To do -
Go through the data and report each line that holds the string "domain".

Stored entries -

=-=-=-=-=

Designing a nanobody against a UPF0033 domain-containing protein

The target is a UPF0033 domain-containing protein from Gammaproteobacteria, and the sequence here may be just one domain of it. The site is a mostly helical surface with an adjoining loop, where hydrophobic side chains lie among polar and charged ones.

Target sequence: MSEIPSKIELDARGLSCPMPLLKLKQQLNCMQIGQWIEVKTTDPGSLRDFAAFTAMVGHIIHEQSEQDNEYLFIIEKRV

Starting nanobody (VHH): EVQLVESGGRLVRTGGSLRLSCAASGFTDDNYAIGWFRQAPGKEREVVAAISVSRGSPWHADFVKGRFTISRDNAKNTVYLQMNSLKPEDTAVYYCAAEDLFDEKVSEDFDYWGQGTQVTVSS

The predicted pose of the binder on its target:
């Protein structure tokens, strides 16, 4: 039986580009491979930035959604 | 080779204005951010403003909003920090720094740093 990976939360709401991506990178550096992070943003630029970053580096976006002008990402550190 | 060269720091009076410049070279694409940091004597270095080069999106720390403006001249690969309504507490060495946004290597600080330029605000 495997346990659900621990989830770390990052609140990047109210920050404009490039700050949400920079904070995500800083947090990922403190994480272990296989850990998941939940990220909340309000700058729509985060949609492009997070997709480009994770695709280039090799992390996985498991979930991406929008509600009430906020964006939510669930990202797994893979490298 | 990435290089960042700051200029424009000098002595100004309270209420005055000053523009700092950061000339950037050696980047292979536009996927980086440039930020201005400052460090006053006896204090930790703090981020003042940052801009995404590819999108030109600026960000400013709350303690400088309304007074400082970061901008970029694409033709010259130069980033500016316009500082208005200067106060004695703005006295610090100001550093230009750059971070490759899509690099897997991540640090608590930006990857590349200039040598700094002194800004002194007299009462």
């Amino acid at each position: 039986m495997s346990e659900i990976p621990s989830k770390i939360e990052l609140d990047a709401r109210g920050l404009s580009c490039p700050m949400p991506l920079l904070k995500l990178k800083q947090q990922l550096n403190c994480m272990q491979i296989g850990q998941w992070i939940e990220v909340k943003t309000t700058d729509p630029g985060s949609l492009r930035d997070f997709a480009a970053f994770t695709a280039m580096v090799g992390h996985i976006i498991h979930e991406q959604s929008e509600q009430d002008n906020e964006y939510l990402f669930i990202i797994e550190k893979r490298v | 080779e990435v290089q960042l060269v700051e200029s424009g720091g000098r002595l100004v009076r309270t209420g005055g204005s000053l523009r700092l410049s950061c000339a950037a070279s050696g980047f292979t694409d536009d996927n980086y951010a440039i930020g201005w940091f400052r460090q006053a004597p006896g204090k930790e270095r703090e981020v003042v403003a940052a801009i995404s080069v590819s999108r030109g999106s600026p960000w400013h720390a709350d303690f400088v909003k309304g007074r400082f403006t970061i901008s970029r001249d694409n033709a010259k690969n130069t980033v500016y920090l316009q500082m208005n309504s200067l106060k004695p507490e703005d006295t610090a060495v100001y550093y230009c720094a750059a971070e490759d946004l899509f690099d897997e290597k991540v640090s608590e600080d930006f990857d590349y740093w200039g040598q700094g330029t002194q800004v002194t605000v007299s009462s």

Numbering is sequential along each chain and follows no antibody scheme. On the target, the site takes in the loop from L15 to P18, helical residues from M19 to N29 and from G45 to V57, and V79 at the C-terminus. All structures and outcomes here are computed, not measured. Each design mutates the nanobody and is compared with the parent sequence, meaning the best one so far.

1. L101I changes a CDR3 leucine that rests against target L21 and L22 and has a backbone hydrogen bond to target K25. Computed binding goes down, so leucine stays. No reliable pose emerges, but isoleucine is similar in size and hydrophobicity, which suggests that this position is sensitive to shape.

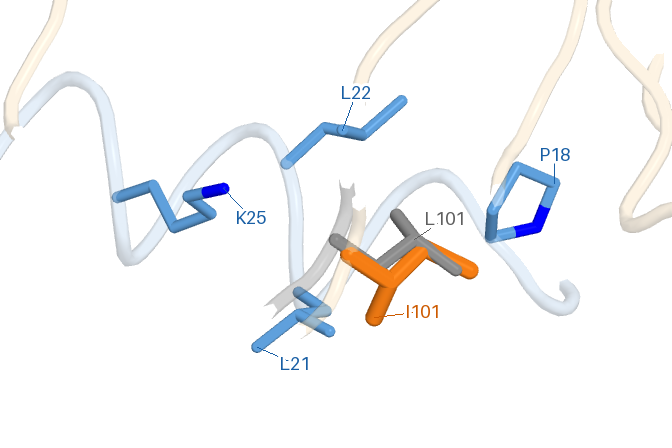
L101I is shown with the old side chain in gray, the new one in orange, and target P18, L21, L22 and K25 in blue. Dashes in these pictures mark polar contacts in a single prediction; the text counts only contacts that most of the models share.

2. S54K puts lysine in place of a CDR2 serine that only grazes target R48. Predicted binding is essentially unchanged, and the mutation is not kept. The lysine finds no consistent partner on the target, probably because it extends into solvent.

=-=-=-=-=

Reply -
Designing a nanobody against a UPF0033 domain-containing protein
The target is a UPF0033 domain-containing protein from Gammaproteobacteria, and the sequence here may be just one domain of it. The site is a mostly helical surface with an adjoining loop, where hydrophobic side chains lie among polar and charged ones.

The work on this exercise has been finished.